A new analysis by property data consultancy TwentyEA shows what it calls “significant growth from the Online/Hybrid agents” in the first half of 2025.
It says they represent 18.3% of all New Instructions To Let. This share is 9.5% higher than last year and 121% higher than pre-pandemic.
Of the 18.3% market share, OpenRent accounts for 17.1% and is growing even faster at 11.5% in the last year, and 189% since pre-pandemic.
TwentyEA says growth is far more prevalent at lower price ranges and in the £800 pcm or less range.
Growth was 17% year-on-year, and Online/Hybrid agents now have a share of 25% at this price bracket.
The consultancy also says inward migration is helping sustain lettings demand. Its new report states: “The challenges remain for tenants trying to find a home due to the significant lack of rental properties, a problem exacerbated by many landlords exiting the sector.
“Furthermore, with net migration in 2024 of 431,000 people, demand will continue to exceed availability.”
Its analysis shows that year-to-date, Lets Agreed in 2025 are 6.3% higher than 2024 and are at their highest level in seven years.
However, the available stock for renters is 19% lower compared to 2019.
It adds that based on the mix of rental stock available, the average asking price at the end of Q2 2025 is now £1,814 per month, up by £47 from Q1.
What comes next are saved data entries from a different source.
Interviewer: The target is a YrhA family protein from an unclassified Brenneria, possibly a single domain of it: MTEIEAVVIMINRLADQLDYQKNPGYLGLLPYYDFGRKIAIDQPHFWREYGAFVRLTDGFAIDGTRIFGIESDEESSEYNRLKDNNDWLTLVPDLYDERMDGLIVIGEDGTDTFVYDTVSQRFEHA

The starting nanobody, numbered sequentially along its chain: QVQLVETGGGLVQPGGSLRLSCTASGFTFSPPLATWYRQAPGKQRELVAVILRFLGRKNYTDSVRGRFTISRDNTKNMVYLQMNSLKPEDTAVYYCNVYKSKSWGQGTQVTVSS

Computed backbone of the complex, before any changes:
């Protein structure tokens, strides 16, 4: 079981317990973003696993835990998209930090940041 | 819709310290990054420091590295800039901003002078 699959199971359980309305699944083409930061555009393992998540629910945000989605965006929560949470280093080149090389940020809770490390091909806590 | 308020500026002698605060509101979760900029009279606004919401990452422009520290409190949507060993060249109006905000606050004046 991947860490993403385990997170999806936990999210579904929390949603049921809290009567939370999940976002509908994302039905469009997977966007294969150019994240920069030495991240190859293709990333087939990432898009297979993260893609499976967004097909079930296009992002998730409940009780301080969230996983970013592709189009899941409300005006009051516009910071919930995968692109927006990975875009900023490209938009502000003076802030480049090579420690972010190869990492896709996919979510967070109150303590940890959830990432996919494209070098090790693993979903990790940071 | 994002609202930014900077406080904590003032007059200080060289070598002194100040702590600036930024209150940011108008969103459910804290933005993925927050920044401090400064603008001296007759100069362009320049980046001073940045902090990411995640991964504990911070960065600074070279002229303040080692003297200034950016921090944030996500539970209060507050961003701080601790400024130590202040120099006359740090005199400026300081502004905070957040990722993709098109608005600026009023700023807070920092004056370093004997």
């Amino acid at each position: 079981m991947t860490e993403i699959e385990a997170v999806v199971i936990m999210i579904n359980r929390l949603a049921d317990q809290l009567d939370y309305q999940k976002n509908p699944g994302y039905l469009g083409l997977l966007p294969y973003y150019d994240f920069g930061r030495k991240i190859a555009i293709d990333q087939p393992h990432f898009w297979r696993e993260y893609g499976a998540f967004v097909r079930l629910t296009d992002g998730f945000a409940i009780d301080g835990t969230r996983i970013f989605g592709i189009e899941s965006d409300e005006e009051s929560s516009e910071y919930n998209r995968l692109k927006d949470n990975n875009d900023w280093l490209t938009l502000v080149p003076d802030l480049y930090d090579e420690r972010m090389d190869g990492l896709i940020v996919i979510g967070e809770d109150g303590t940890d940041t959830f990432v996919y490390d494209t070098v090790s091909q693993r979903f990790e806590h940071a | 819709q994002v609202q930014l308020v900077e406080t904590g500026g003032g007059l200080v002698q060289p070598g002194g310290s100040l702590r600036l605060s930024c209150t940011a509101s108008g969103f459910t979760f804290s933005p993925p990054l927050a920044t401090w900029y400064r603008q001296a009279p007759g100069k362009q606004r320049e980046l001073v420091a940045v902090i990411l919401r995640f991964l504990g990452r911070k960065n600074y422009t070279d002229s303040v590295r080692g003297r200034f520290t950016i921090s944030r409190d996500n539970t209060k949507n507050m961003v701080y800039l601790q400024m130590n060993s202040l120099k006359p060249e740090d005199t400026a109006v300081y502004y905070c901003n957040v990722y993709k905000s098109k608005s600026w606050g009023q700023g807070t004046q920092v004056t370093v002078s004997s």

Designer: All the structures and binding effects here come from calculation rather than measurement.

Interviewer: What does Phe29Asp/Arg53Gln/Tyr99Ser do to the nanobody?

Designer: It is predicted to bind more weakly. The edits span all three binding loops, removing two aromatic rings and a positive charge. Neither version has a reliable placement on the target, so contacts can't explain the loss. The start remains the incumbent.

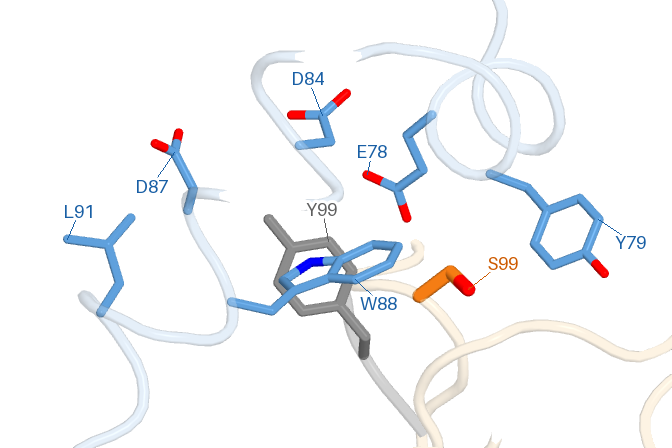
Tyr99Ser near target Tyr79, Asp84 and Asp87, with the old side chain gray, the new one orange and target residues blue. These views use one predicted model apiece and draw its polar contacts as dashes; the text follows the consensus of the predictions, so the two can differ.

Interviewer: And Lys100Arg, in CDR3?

Katy Billany, TwentyEA’s executive director, says: “Q2 2025 is characterised by strong transactional activity across sales and lettings.
“Whilst the sales market is experiencing rising supply, there are persistent structural challenges in both the sales and rental sectors.
“While overall demand remains resilient, slower transaction timelines and rental affordability issues point to systemic issues that could dampen momentum if left unaddressed.”